Теперь здесь шли службы, и было что-то трогательное в этом запустении, в нежных непрофессиональных голосах то и дело сбивающихся старух, в малолюдии, в мрачноватом, неопределенного возраста батюшке, неторопливо и обстоятельно ведшем службу без дьякона.
Саня обычно стоял в сторонке, не решаясь к этим старухам приблизиться, но испытывая умилительное, детское чувство благодарности к ним за то, что они ходят в эту церковь, поют, а потом, держась друг за дружку, идут к автобусной остановке через поле. Священник, обходя храм с кадилом, останавливался перед каждой из них, легким взмахом их благословляя, и они радостно кланялись; точно так же он взмахивал и перед Тезкиным, но Саня терялся и отступал на шаг. В его скудной, небогатой на развлечения и житейские радости жизни эта церковь была утешением, но утешением неполным. Здесь острее, чем где бы то ни было, он чувствовал, что жизнь его, такая же вольная и независимая, как всегда, жизнь, в которой он был сам себе предоставлен, все же ущербна. Ей чего-то недоставало, и душевный разлад его все больше усугублялся, точно кто-то выбил из-под его ног опору и все закачалось, зашаталось и пошло вразброд. А где было эту опору искать, он не знал. Единственный человек, кто бы мог дать ему ответ, провалился под лед Онежского озера, а от всех остальных он был отделен невидимой стеною и теперь растерянно бродил вдоль нее, тщетно ожидая того, кто переберется на его сторону.

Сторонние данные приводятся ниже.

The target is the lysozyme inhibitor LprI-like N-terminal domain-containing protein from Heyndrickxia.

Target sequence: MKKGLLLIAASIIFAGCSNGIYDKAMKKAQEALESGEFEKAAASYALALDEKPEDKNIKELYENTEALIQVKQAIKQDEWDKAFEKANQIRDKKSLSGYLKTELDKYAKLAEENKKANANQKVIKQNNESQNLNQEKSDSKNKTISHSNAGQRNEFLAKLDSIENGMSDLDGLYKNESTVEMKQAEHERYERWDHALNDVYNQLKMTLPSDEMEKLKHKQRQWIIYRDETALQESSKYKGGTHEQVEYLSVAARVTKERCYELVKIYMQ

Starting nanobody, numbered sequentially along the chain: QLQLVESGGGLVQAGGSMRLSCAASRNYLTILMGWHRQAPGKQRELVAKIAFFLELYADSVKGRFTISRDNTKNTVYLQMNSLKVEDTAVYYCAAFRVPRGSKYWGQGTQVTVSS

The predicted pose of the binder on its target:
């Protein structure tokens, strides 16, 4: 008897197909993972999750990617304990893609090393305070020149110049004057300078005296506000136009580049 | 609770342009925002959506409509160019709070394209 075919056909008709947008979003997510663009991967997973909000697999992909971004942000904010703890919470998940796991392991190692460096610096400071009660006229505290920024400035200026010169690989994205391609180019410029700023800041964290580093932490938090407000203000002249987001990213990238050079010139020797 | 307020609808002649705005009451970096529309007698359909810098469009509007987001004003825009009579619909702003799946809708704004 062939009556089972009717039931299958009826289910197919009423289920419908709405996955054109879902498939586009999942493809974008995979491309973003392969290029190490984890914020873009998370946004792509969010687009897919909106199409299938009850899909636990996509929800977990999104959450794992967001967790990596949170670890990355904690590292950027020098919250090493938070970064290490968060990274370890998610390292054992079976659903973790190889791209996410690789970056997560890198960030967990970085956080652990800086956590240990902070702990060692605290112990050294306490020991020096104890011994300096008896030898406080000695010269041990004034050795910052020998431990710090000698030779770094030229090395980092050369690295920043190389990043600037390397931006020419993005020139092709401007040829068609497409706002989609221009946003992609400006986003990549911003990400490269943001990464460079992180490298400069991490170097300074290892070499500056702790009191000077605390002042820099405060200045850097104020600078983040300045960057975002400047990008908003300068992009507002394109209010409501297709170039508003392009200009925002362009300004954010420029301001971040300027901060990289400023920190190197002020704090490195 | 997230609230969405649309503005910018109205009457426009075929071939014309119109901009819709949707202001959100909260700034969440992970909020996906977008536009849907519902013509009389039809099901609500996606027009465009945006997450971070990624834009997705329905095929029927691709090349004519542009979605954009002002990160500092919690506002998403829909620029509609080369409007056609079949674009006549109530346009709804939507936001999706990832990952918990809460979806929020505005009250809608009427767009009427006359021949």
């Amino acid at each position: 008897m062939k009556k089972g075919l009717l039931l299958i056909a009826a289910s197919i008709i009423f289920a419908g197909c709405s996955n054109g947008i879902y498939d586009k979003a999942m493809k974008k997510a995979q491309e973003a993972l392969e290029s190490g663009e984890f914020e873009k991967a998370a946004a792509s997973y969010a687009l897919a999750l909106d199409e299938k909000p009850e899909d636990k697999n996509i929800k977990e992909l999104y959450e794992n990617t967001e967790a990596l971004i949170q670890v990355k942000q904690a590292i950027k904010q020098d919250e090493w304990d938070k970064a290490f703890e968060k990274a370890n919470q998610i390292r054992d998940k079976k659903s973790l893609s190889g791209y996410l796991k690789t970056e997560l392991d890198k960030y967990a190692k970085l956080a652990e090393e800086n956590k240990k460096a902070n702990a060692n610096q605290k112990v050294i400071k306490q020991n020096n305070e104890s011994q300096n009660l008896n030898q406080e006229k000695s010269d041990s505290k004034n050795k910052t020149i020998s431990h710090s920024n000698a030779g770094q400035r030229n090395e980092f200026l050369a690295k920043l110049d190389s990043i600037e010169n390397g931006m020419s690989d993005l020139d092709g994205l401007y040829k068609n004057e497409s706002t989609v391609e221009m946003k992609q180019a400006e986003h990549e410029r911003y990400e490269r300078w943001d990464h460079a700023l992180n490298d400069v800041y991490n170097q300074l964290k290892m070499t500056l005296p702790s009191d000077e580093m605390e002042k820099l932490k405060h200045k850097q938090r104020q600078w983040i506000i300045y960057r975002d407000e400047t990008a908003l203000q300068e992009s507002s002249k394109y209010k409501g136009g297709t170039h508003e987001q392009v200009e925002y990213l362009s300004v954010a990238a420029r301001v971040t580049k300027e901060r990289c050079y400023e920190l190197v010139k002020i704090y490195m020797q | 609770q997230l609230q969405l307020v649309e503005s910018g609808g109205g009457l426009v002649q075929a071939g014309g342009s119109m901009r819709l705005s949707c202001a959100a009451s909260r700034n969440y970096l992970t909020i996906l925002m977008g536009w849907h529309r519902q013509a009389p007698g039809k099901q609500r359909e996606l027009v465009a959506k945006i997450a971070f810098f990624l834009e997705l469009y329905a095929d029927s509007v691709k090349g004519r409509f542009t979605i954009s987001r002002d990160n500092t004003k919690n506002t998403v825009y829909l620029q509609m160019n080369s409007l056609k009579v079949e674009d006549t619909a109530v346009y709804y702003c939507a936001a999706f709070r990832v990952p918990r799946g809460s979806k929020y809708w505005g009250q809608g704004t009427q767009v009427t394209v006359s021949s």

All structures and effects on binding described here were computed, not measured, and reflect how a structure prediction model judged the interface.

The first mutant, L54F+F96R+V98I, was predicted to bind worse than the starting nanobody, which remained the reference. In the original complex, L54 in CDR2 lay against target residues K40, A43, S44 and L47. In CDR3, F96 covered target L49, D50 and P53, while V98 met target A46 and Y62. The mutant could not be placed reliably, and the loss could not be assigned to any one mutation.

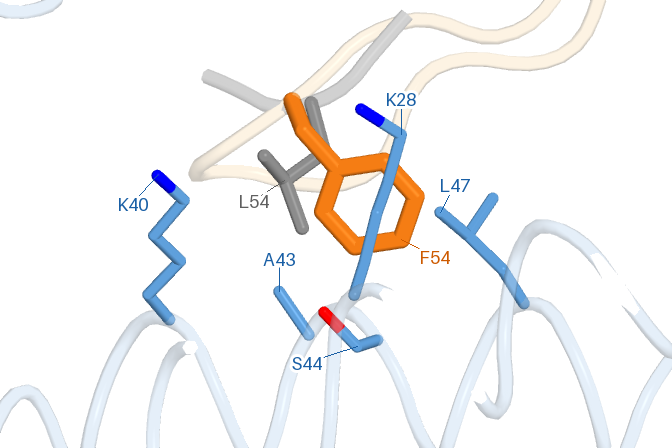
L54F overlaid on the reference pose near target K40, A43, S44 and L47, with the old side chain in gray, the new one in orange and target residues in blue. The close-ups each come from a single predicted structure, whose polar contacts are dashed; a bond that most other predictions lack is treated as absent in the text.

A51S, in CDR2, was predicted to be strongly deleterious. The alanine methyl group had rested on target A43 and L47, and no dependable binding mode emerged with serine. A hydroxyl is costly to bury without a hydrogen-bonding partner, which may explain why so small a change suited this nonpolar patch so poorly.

Однажды, вернувшись с работы, он увидел на терраске свет. Сначала Тезкин испугался: уже несколько дней по всей округе искали беглого солдата, ходили патрули, стояли высокие машины с рациями, жителей предупреждали об опасности, полагая, что вооруженный беглец мог забраться в одну из пустующих дач и коротать там время.

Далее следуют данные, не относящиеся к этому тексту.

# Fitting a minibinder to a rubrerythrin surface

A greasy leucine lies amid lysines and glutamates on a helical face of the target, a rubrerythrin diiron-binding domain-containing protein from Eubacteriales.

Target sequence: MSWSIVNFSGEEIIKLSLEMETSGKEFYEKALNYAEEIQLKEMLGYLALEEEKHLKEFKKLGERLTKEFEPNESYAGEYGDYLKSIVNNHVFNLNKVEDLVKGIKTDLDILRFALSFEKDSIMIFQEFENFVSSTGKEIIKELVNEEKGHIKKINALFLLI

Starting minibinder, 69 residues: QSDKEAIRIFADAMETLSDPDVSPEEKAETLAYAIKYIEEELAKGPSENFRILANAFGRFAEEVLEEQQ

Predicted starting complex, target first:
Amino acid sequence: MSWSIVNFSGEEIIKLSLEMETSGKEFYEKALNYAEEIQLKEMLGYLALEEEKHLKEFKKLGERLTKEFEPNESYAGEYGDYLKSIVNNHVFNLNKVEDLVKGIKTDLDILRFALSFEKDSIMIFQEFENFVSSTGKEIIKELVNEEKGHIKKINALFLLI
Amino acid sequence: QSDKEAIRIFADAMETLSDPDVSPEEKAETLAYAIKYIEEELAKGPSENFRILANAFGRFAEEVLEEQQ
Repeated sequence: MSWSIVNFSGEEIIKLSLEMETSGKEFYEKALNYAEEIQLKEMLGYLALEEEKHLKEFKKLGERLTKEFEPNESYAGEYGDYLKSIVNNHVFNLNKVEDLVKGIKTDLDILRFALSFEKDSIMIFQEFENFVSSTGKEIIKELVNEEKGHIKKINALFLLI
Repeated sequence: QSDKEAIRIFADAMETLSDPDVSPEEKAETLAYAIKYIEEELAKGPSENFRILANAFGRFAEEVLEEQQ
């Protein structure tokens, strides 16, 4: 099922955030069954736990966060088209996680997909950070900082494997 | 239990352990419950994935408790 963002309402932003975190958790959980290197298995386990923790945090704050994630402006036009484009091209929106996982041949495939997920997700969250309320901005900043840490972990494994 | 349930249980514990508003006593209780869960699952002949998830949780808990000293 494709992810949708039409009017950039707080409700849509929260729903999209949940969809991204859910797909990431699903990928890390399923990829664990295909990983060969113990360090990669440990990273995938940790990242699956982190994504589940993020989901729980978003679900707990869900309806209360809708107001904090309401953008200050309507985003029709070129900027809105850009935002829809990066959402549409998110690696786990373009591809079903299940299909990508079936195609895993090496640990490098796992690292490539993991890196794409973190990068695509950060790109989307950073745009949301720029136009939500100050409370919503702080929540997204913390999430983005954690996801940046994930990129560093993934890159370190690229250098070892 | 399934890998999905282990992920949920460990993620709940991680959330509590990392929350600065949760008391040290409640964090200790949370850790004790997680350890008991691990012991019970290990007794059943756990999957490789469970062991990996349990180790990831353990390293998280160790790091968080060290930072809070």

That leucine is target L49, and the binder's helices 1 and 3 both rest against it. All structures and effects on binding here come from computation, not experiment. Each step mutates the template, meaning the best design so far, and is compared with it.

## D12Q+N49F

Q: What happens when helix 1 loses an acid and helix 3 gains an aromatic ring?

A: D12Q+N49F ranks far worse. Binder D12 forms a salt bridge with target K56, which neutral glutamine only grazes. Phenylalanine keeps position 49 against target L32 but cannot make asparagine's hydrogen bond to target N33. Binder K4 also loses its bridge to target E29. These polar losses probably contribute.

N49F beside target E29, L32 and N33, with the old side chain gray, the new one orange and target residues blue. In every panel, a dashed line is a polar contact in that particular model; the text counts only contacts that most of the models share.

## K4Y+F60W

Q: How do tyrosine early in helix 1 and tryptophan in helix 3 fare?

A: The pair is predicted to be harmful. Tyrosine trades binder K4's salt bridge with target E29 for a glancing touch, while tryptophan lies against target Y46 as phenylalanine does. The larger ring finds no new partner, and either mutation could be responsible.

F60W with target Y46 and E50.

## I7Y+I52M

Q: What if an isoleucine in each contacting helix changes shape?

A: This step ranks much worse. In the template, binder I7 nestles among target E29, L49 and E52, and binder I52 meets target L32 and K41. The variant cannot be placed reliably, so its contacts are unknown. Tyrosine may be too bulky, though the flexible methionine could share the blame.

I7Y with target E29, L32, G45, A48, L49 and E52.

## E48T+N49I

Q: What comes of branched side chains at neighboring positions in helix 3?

Однако ж, приблизившись к окну, Саня увидел отца. От неожиданности он растерялся: Иван Сергеевич ездил на дачу редко, а с тех пор, как сыновья женились, и вовсе перестал здесь появляться. Он сидел за пустым столом, положив руки на блеклую клеенку, немного грузный, одетый по-городскому. Плащ его был замызган, но он, словно ничего не замечая, молча глядел перед собой, и у Тезкина перехватило дыхание от жалости к нему.
– Папа, – позвал он нерешительно.
– Здравствуй, – проговорил тот, пытливо глядя на появившегося в сумерках сына, – поздненько ты что-то возвращаешься. – Я в храме был.
– А, – молвил Иван Сергеевич, – стало быть, ты, как наша Галина, в веру вдарился? И как, помогает?
– Да не очень пока, – ответил Тезкин-фис смущенно. – Как вы там живете?
– По-всякому. Ты вот нас забросил совсем. Зимовать, что ли, здесь собрался?